- [TASK TO COMPLETE]: Here the job is to copy the data exactly and to exclude every image from it.

- [LISTED RECORDS]:
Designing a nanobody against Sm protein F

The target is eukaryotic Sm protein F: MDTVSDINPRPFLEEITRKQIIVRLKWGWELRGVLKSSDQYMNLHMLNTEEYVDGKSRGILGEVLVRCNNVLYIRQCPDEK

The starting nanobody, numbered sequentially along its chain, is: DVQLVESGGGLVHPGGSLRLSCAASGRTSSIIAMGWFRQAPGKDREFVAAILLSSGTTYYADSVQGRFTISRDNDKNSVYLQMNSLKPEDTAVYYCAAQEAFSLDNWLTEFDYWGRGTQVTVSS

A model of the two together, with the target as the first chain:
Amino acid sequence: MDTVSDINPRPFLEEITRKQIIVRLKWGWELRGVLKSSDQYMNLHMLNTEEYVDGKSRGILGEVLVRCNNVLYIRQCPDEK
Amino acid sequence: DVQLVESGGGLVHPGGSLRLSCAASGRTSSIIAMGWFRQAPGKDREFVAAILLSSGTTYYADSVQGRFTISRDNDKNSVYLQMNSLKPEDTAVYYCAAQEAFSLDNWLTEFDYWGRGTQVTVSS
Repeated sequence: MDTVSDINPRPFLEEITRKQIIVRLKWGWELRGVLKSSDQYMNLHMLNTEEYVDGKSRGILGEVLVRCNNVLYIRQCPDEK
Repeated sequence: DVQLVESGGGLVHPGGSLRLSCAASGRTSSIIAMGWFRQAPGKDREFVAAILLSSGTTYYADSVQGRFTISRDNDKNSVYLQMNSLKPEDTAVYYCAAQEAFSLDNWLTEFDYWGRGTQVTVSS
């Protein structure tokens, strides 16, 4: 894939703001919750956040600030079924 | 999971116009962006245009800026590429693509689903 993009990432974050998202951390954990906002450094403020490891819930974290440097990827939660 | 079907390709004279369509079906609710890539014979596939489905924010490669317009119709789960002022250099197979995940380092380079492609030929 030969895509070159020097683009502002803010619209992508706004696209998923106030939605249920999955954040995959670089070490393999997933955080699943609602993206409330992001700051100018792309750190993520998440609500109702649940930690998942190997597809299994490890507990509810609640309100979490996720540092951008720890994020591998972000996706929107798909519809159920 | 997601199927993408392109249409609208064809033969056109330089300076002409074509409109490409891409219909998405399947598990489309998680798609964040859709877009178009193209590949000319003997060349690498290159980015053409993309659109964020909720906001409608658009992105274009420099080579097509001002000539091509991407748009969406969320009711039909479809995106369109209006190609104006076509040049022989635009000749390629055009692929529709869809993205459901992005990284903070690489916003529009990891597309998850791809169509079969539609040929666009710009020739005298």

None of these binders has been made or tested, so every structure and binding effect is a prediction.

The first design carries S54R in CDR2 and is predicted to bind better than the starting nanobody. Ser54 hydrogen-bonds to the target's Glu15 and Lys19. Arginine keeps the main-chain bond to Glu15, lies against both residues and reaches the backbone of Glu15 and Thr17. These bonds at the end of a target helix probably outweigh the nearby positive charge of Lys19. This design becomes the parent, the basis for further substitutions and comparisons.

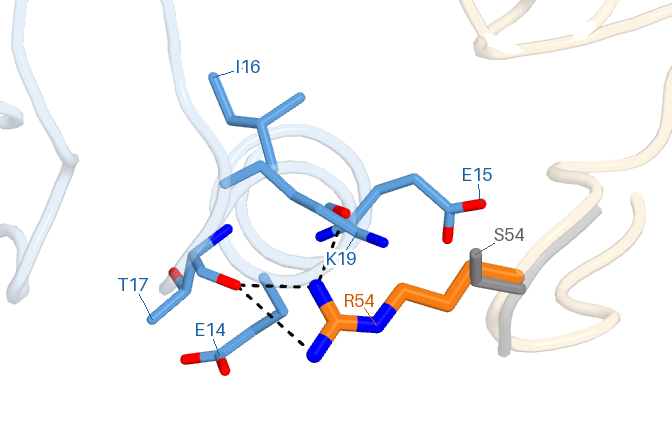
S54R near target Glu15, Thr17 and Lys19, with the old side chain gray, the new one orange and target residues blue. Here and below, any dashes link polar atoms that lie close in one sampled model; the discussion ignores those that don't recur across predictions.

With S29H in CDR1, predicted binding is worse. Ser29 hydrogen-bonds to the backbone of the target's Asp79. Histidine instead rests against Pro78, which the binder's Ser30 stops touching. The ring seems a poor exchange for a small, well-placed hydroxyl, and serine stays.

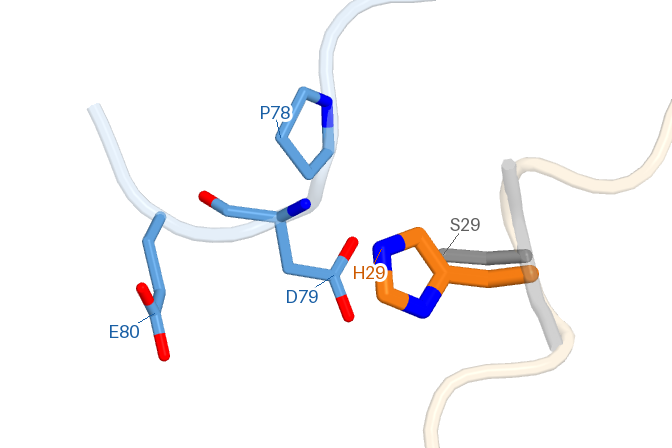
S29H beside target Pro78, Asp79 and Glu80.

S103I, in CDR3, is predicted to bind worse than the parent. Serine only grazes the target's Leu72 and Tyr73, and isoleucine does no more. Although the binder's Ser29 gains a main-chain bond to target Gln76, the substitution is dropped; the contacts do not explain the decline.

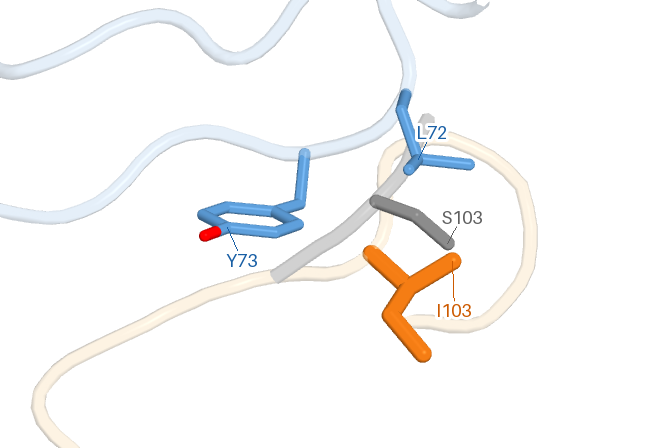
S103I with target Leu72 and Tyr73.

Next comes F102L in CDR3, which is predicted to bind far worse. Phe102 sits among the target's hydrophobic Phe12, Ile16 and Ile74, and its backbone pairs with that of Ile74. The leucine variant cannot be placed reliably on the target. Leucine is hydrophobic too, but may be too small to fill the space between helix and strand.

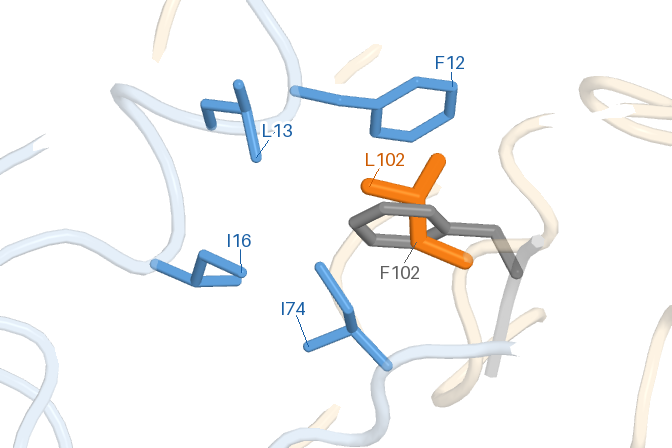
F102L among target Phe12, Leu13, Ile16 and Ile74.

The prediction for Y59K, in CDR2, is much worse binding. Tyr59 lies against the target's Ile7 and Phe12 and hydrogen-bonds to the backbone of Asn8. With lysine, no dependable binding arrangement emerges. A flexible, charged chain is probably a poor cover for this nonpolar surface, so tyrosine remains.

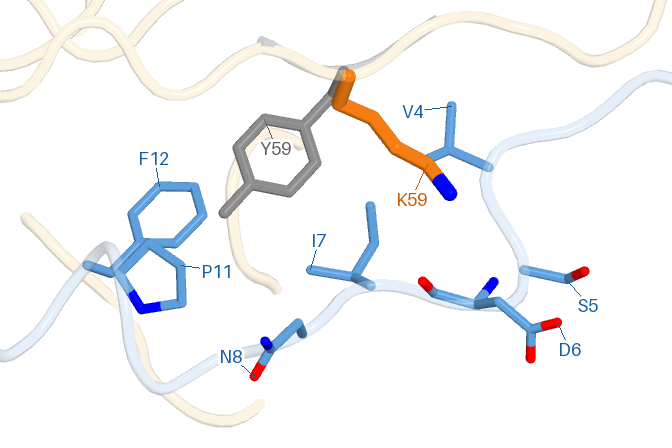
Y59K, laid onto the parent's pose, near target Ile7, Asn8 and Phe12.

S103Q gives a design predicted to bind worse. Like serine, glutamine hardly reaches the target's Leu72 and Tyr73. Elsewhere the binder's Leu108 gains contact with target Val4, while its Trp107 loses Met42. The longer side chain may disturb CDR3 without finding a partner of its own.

- [RESPONSE TO THIS EXERCISE]:
Designing a nanobody against Sm protein F

The target is eukaryotic Sm protein F: MDTVSDINPRPFLEEITRKQIIVRLKWGWELRGVLKSSDQYMNLHMLNTEEYVDGKSRGILGEVLVRCNNVLYIRQCPDEK

The starting nanobody, numbered sequentially along its chain, is: DVQLVESGGGLVHPGGSLRLSCAASGRTSSIIAMGWFRQAPGKDREFVAAILLSSGTTYYADSVQGRFTISRDNDKNSVYLQMNSLKPEDTAVYYCAAQEAFSLDNWLTEFDYWGRGTQVTVSS

A model of the two together, with the target as the first chain:
Amino acid sequence: MDTVSDINPRPFLEEITRKQIIVRLKWGWELRGVLKSSDQYMNLHMLNTEEYVDGKSRGILGEVLVRCNNVLYIRQCPDEK
Amino acid sequence: DVQLVESGGGLVHPGGSLRLSCAASGRTSSIIAMGWFRQAPGKDREFVAAILLSSGTTYYADSVQGRFTISRDNDKNSVYLQMNSLKPEDTAVYYCAAQEAFSLDNWLTEFDYWGRGTQVTVSS
Repeated sequence: MDTVSDINPRPFLEEITRKQIIVRLKWGWELRGVLKSSDQYMNLHMLNTEEYVDGKSRGILGEVLVRCNNVLYIRQCPDEK
Repeated sequence: DVQLVESGGGLVHPGGSLRLSCAASGRTSSIIAMGWFRQAPGKDREFVAAILLSSGTTYYADSVQGRFTISRDNDKNSVYLQMNSLKPEDTAVYYCAAQEAFSLDNWLTEFDYWGRGTQVTVSS
């Protein structure tokens, strides 16, 4: 894939703001919750956040600030079924 | 999971116009962006245009800026590429693509689903 993009990432974050998202951390954990906002450094403020490891819930974290440097990827939660 | 079907390709004279369509079906609710890539014979596939489905924010490669317009119709789960002022250099197979995940380092380079492609030929 030969895509070159020097683009502002803010619209992508706004696209998923106030939605249920999955954040995959670089070490393999997933955080699943609602993206409330992001700051100018792309750190993520998440609500109702649940930690998942190997597809299994490890507990509810609640309100979490996720540092951008720890994020591998972000996706929107798909519809159920 | 997601199927993408392109249409609208064809033969056109330089300076002409074509409109490409891409219909998405399947598990489309998680798609964040859709877009178009193209590949000319003997060349690498290159980015053409993309659109964020909720906001409608658009992105274009420099080579097509001002000539091509991407748009969406969320009711039909479809995106369109209006190609104006076509040049022989635009000749390629055009692929529709869809993205459901992005990284903070690489916003529009990891597309998850791809169509079969539609040929666009710009020739005298």

None of these binders has been made or tested, so every structure and binding effect is a prediction.

The first design carries S54R in CDR2 and is predicted to bind better than the starting nanobody. Ser54 hydrogen-bonds to the target's Glu15 and Lys19. Arginine keeps the main-chain bond to Glu15, lies against both residues and reaches the backbone of Glu15 and Thr17. These bonds at the end of a target helix probably outweigh the nearby positive charge of Lys19. This design becomes the parent, the basis for further substitutions and comparisons.

S54R near target Glu15, Thr17 and Lys19, with the old side chain gray, the new one orange and target residues blue. Here and below, any dashes link polar atoms that lie close in one sampled model; the discussion ignores those that don't recur across predictions.

With S29H in CDR1, predicted binding is worse. Ser29 hydrogen-bonds to the backbone of the target's Asp79. Histidine instead rests against Pro78, which the binder's Ser30 stops touching. The ring seems a poor exchange for a small, well-placed hydroxyl, and serine stays.

S29H beside target Pro78, Asp79 and Glu80.

S103I, in CDR3, is predicted to bind worse than the parent. Serine only grazes the target's Leu72 and Tyr73, and isoleucine does no more. Although the binder's Ser29 gains a main-chain bond to target Gln76, the substitution is dropped; the contacts do not explain the decline.

S103I with target Leu72 and Tyr73.

Next comes F102L in CDR3, which is predicted to bind far worse. Phe102 sits among the target's hydrophobic Phe12, Ile16 and Ile74, and its backbone pairs with that of Ile74. The leucine variant cannot be placed reliably on the target. Leucine is hydrophobic too, but may be too small to fill the space between helix and strand.

F102L among target Phe12, Leu13, Ile16 and Ile74.

The prediction for Y59K, in CDR2, is much worse binding. Tyr59 lies against the target's Ile7 and Phe12 and hydrogen-bonds to the backbone of Asn8. With lysine, no dependable binding arrangement emerges. A flexible, charged chain is probably a poor cover for this nonpolar surface, so tyrosine remains.

Y59K, laid onto the parent's pose, near target Ile7, Asn8 and Phe12.

S103Q gives a design predicted to bind worse. Like serine, glutamine hardly reaches the target's Leu72 and Tyr73. Elsewhere the binder's Leu108 gains contact with target Val4, while its Trp107 loses Met42. The longer side chain may disturb CDR3 without finding a partner of its own.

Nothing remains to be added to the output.